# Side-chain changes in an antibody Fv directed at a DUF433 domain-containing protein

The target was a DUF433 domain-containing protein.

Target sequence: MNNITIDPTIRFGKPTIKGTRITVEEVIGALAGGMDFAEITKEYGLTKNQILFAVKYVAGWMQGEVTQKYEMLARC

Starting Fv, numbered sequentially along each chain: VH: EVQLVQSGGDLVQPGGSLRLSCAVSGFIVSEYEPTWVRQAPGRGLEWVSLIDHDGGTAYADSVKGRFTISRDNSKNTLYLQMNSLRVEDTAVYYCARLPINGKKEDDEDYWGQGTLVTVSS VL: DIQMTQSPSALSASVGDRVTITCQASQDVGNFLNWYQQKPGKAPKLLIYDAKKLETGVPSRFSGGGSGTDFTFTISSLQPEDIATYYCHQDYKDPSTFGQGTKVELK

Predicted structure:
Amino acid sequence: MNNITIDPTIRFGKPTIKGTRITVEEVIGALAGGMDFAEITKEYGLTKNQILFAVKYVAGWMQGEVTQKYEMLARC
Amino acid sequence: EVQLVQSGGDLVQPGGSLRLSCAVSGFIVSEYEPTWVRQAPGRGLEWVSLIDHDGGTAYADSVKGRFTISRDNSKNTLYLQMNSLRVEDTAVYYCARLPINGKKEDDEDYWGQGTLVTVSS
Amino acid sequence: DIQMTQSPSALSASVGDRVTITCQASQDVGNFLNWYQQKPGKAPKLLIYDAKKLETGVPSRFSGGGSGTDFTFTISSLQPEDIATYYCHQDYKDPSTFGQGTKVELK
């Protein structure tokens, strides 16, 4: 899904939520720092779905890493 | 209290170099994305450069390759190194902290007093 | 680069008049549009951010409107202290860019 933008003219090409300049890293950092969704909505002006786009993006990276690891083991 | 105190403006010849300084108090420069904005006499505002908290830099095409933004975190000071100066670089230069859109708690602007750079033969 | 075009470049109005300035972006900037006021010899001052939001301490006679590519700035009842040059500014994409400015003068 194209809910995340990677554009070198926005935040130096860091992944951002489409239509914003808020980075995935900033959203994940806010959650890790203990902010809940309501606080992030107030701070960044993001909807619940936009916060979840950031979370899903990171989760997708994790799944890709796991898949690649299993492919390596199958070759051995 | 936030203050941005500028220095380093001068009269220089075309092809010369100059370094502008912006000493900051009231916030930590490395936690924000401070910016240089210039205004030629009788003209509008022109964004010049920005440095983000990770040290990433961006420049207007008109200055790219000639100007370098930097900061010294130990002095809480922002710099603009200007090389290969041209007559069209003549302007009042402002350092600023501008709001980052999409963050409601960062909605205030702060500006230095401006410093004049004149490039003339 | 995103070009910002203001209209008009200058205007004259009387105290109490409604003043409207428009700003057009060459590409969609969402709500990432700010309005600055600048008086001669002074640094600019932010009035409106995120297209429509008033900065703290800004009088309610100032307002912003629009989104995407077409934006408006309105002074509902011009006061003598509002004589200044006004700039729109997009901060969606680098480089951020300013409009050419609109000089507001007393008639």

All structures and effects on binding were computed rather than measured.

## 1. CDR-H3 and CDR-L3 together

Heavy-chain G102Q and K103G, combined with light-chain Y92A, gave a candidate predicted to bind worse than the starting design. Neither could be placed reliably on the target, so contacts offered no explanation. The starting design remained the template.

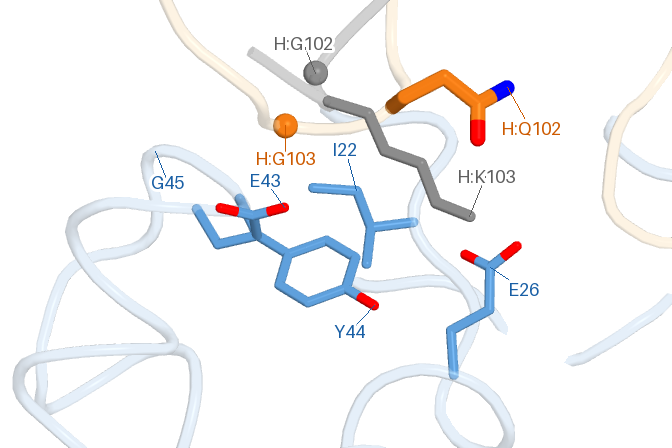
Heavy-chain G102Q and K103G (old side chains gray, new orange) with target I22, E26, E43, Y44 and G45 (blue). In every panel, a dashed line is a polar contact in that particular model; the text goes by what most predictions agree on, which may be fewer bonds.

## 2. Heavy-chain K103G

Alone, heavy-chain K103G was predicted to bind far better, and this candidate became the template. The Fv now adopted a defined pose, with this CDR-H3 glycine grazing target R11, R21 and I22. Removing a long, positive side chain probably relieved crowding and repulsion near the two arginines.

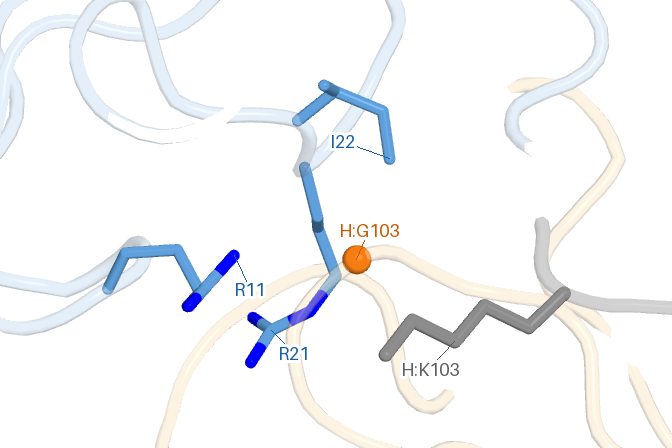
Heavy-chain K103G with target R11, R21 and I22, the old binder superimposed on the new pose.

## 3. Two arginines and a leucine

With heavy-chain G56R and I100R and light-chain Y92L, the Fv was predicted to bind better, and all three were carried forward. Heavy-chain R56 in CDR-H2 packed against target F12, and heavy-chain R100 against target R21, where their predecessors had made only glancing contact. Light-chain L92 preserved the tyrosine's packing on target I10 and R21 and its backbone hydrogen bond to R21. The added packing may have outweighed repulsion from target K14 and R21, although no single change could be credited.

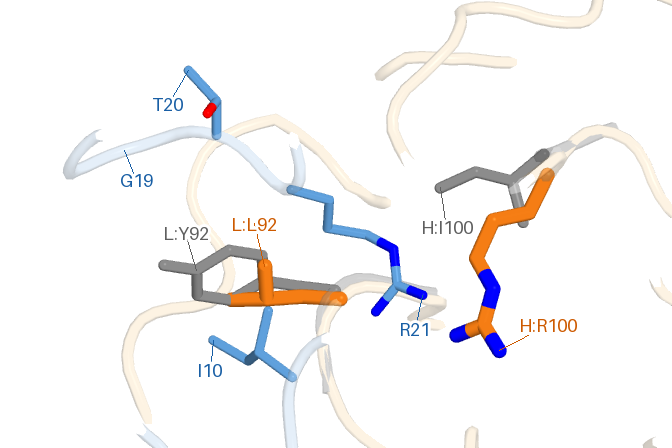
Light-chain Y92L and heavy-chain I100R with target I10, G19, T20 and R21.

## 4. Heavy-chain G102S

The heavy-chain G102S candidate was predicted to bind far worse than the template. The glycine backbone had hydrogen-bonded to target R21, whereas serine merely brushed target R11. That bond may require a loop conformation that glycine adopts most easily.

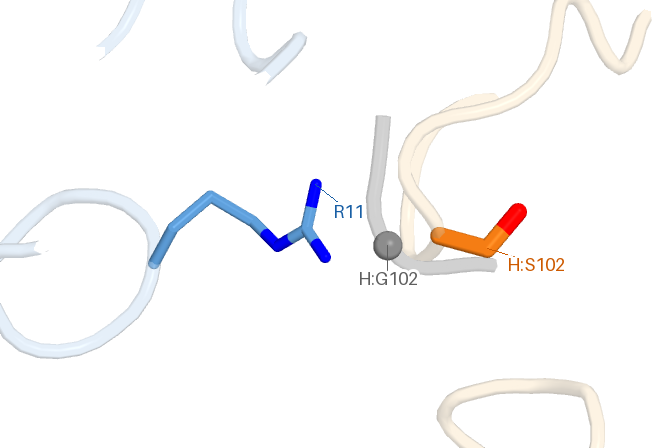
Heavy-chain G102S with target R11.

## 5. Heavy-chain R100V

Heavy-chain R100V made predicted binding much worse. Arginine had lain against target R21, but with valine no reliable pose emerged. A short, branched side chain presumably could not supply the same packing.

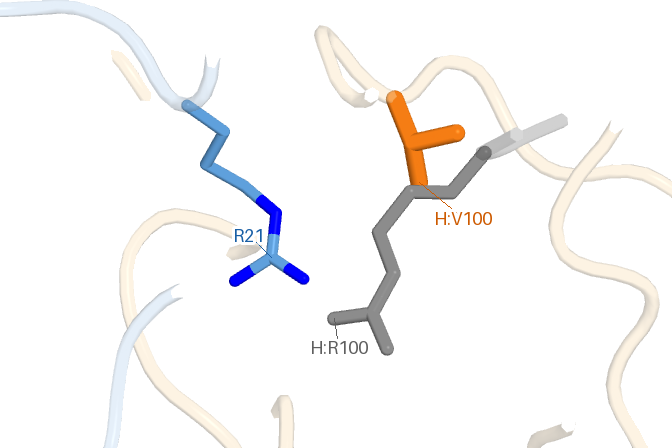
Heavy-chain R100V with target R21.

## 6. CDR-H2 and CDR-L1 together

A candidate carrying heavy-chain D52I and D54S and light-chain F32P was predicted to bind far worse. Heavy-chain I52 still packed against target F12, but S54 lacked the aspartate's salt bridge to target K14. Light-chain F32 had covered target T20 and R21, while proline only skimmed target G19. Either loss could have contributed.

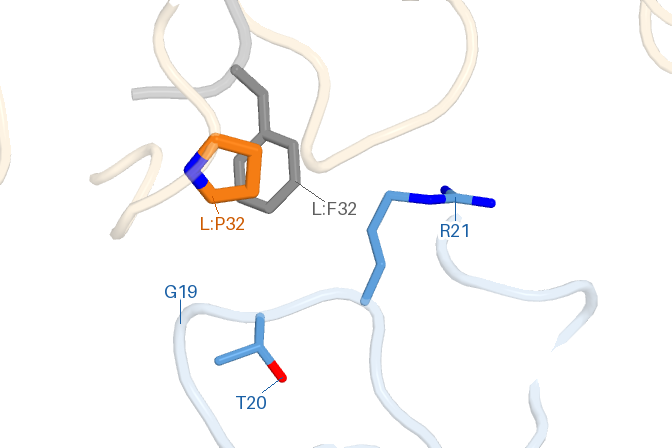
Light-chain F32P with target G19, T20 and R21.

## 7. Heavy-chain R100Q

------

Only lines containing the string "together" are needed. Pull each of them out of the records above.

→ TASK RESPONSE
## 1. CDR-H3 and CDR-L3 together
## 6. CDR-H2 and CDR-L1 together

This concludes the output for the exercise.